The quality of a literary biography depends in part on the amount of material available on the author's life and any writings the author has left to us on his craft and influences. In the case of Patrick McCarthy's biography of Celine — the literary name of Louis Ferdinand Destouches — McCarthy does the near impossible: he manages to find enough material to satisfy the public’s curiosity about the life and art of Celine.
Little is known of Celine's childhood and early life and what is known comes second hand from stories (sometimes contradictory, sometimes false) that Celine told friends as a man. Celine was a famously bristly character, avoiding interviewers and admirers alike until late in his life.
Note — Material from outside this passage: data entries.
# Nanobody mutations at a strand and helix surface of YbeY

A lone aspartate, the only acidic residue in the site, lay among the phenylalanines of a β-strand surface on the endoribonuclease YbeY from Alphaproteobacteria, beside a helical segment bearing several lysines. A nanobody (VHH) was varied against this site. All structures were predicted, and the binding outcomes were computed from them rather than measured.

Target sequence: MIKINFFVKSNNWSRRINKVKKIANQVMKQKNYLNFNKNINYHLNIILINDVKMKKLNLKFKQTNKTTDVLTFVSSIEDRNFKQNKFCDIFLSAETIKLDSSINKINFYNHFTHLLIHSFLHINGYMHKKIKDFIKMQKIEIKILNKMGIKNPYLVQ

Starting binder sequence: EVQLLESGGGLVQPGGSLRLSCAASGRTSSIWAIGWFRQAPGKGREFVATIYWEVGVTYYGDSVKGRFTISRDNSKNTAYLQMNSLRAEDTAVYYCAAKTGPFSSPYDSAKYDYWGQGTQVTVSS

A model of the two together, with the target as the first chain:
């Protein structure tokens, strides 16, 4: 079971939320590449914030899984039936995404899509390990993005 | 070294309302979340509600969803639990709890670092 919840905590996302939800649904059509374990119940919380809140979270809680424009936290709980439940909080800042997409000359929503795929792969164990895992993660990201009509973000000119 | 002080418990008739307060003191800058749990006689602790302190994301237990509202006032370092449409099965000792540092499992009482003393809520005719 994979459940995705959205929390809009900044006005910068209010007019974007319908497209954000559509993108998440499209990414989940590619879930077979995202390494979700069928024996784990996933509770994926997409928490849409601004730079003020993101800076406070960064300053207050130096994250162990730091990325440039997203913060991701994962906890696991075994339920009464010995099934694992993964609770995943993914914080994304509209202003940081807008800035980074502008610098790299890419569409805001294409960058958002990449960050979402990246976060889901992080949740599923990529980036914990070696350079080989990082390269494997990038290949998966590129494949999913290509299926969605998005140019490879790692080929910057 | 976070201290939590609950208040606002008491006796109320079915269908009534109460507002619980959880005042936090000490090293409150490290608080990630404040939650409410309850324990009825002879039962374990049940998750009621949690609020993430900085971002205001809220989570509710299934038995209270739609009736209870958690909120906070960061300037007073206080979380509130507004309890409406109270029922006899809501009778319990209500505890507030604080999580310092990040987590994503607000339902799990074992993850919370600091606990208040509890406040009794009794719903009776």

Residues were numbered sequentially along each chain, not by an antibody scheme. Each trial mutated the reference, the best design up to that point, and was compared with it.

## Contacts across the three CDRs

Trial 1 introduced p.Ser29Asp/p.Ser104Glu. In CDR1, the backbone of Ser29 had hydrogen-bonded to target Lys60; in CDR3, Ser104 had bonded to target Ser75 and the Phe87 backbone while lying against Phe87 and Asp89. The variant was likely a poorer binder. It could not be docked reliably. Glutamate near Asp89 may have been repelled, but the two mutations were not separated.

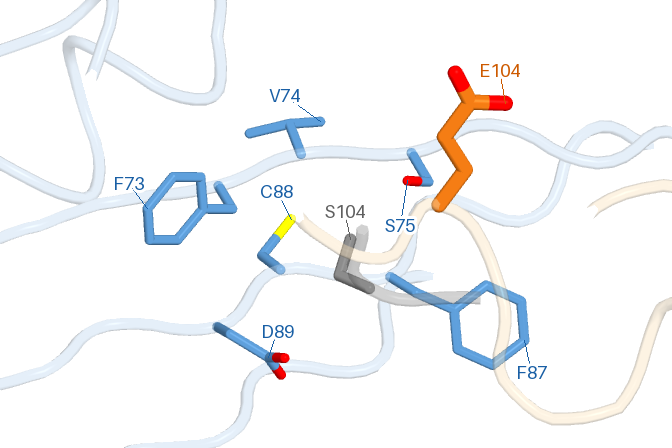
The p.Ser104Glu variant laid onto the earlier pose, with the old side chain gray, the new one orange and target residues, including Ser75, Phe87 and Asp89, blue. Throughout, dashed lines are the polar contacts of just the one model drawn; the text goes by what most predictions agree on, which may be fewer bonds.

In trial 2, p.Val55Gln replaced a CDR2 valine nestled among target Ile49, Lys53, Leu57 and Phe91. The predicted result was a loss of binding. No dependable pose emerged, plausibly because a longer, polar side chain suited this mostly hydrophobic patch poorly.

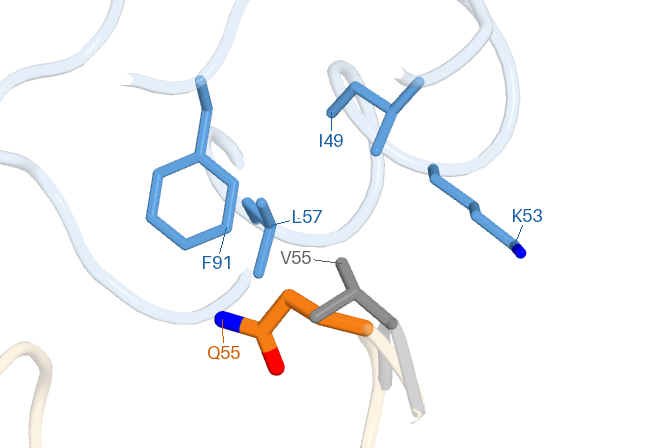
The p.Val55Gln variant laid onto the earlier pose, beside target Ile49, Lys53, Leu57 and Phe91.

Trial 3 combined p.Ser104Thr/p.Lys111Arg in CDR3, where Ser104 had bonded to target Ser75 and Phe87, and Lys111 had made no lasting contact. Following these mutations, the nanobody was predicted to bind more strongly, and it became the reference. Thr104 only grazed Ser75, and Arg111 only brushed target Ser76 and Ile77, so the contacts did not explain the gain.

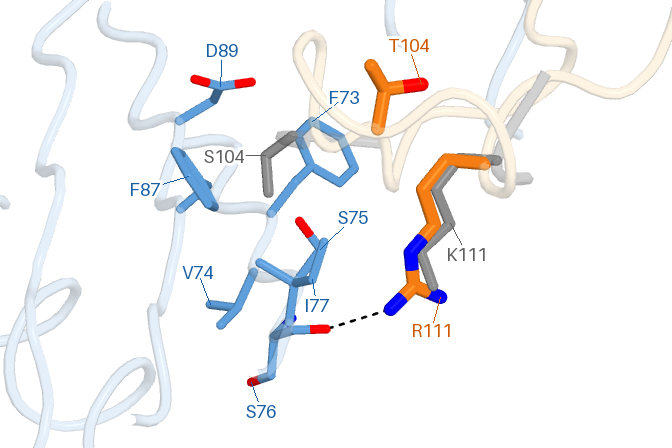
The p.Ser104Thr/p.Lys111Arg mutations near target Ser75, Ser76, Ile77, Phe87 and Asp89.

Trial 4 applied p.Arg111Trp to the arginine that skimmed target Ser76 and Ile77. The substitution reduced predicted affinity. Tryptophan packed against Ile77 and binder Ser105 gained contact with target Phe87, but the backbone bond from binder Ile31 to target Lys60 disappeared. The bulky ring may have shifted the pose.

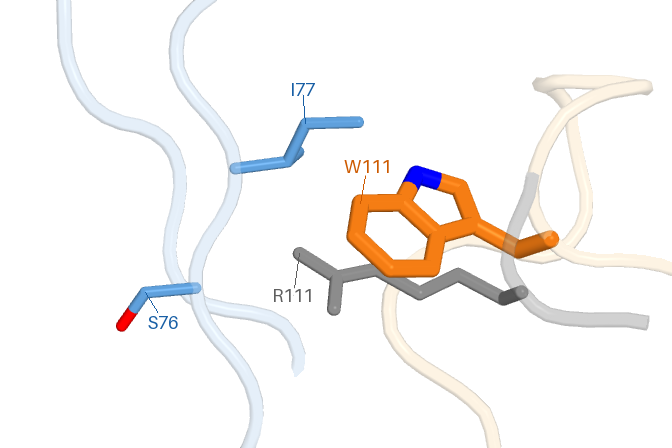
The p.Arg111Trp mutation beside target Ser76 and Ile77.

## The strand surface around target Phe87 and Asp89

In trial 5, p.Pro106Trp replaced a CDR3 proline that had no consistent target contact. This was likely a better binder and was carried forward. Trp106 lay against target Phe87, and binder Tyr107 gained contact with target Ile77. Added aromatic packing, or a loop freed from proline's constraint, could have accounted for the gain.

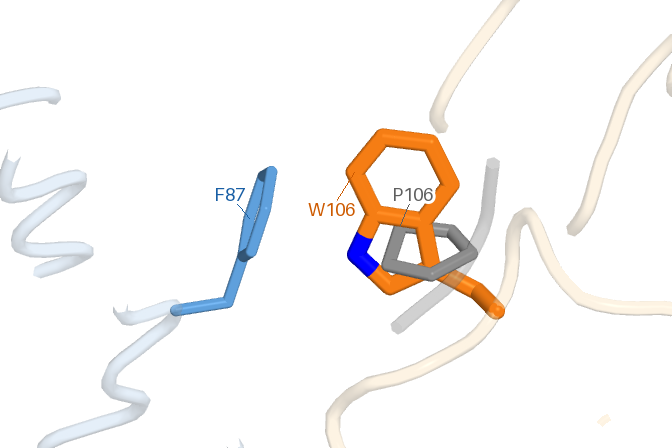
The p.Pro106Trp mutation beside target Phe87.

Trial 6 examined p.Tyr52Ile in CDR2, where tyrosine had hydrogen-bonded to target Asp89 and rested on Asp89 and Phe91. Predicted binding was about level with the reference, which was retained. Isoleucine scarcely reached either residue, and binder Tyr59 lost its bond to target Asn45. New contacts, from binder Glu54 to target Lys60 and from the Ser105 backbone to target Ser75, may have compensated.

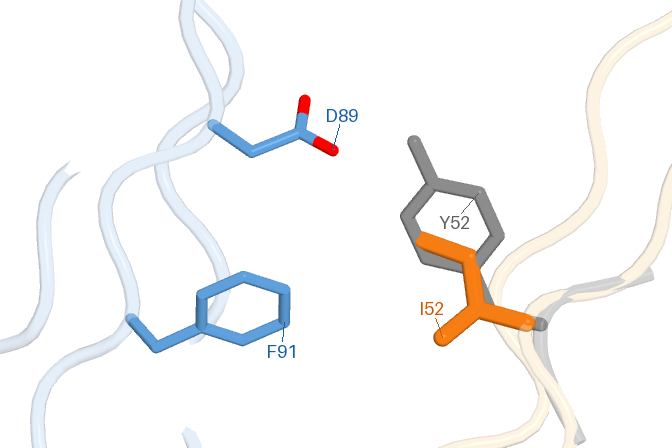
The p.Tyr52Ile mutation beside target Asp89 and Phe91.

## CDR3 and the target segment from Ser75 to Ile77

When finally agreeing to speak to the public he was his own most ardent apologist, claiming he was a victim, misunderstood, never an anti-semite (even while standing by his contention that Jewish-led conspiracies exist in the financial and literary worlds!).
McCarthy admits that the task he sets out for himself is made difficult because so little verifiable material is available but he reminds us that Celine’s core material - the characters, plots and ideas that inspire his stories - is largely autobiographical. McCarthy suggests that Celine, an almost pathological pessimist, wrote about what he knew but exaggerated the nastiness he found in himself and the world. War in “Voyage au bout de la nuit” is more horrible and dehumanizing than what he really experienced working as an army doctor in the first world war. Childhood in “Mort a credit” is more precarious and stultifying than Celine’s early years ever were.
Celine enjoyed tangling fact and fiction but McCarthy spends three hundred pages separating the two while building a case for his assertion that Celine the man was a complex, troubled figure but that he was also a revolutionary writer who introduced the vernacular and stream-of-consciousness to French literature.